◆ EXERCISE REQUIREMENTS: Copy out, from the data below, each line in which the word "changes" occurs.

*** Opening of INFORMATION ***

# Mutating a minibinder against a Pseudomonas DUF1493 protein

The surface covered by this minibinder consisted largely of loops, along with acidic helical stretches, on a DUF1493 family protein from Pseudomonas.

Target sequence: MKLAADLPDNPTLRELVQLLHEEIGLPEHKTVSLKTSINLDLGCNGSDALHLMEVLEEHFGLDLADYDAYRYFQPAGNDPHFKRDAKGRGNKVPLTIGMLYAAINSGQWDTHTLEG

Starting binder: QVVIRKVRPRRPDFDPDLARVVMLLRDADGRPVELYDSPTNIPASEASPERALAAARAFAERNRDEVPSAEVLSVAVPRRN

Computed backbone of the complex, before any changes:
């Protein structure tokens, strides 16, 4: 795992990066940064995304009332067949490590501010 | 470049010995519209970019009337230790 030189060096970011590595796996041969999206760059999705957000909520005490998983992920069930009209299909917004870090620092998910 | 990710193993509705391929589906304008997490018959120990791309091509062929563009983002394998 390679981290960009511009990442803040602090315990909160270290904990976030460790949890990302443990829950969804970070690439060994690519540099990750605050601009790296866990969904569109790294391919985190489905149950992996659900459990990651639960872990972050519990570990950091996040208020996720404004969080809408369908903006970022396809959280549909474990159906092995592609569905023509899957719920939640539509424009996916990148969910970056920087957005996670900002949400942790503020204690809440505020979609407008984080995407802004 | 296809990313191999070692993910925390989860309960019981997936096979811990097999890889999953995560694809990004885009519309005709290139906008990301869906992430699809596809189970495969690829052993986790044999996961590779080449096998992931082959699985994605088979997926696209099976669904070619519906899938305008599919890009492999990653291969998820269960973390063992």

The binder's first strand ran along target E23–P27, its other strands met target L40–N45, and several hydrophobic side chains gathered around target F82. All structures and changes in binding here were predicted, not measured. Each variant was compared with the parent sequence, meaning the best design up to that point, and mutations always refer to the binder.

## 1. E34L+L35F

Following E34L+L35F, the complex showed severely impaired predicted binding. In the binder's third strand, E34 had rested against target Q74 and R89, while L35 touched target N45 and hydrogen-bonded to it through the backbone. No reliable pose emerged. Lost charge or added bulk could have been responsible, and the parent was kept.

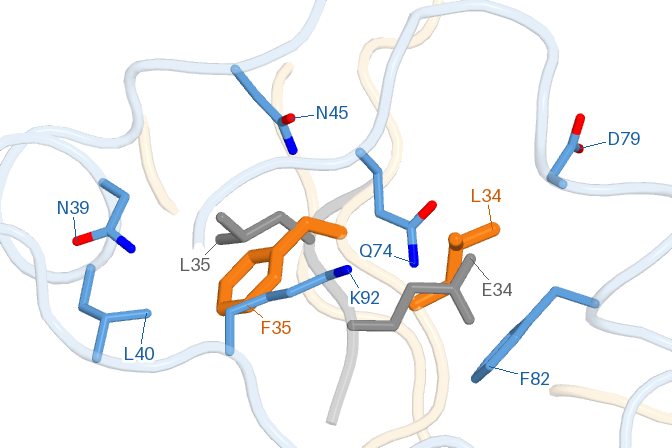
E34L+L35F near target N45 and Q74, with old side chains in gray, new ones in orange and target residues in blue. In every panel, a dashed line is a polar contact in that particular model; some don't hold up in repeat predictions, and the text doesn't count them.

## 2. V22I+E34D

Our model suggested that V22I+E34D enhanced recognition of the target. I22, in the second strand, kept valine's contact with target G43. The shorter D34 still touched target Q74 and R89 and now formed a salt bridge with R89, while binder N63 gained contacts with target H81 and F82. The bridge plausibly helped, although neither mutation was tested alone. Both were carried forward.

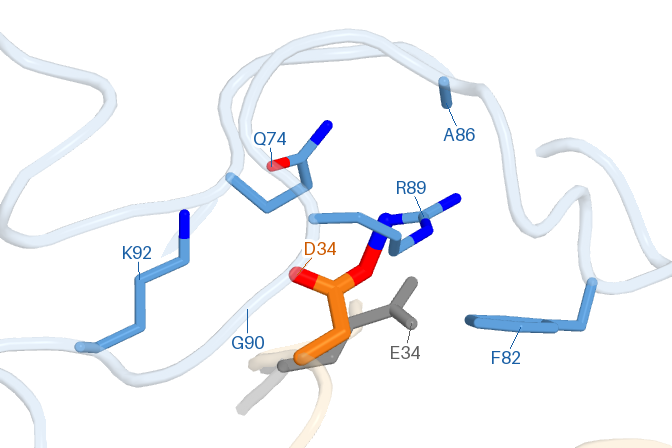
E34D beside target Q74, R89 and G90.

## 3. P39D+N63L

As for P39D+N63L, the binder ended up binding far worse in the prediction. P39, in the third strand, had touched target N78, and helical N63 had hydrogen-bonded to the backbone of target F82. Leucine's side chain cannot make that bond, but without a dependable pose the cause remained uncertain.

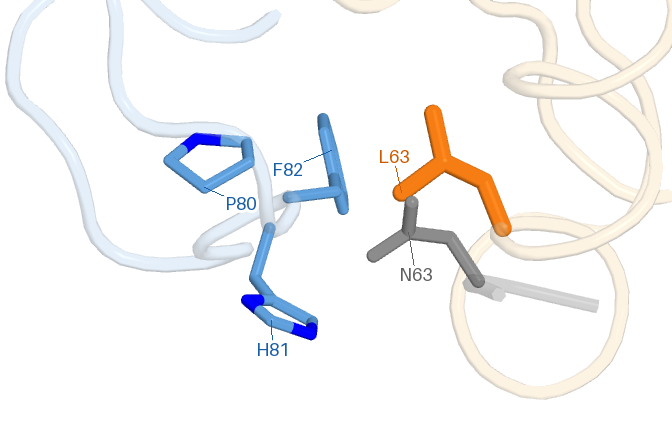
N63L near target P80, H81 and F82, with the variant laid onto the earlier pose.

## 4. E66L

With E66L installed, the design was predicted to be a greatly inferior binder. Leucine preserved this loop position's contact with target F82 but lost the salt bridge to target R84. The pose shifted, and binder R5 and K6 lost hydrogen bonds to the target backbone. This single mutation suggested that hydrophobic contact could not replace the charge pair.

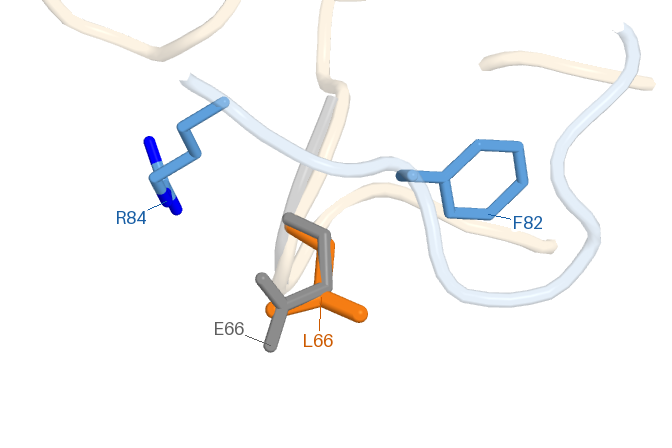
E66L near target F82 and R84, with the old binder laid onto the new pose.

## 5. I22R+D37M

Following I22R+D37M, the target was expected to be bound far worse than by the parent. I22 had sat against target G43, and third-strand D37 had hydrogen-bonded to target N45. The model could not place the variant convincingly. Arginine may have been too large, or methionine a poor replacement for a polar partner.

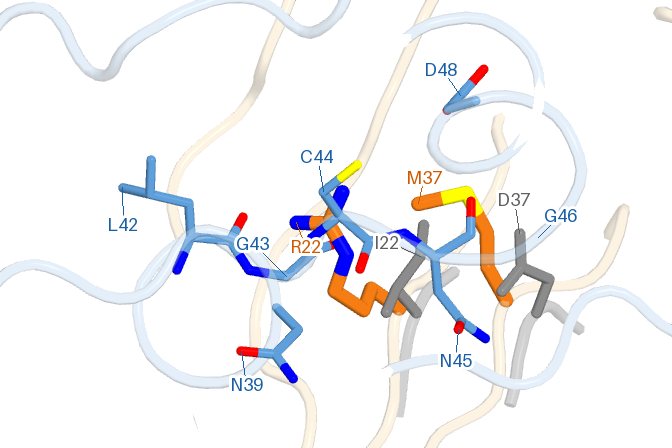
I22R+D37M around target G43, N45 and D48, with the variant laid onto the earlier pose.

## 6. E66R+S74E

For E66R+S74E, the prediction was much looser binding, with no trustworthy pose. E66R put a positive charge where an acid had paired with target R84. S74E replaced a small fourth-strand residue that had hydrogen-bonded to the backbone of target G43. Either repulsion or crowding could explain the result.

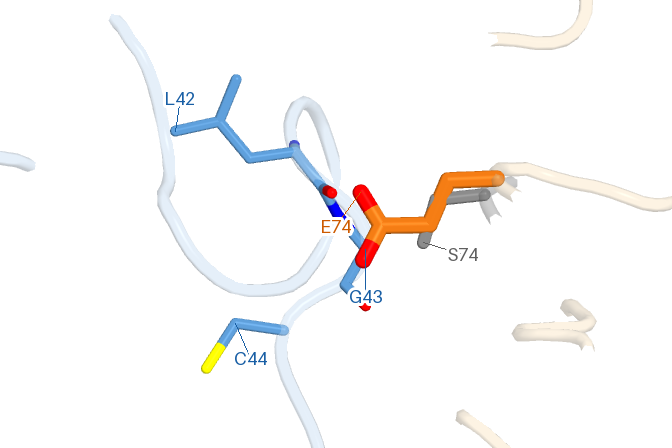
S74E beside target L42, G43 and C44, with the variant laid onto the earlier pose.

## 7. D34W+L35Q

*** Close of INFORMATION ***

◆ TASK ANSWER:
Computed backbone of the complex, before any changes:
The binder's first strand ran along target E23–P27, its other strands met target L40–N45, and several hydrophobic side chains gathered around target F82. All structures and changes in binding here were predicted, not measured. Each variant was compared with the parent sequence, meaning the best design up to that point, and mutations always refer to the binder.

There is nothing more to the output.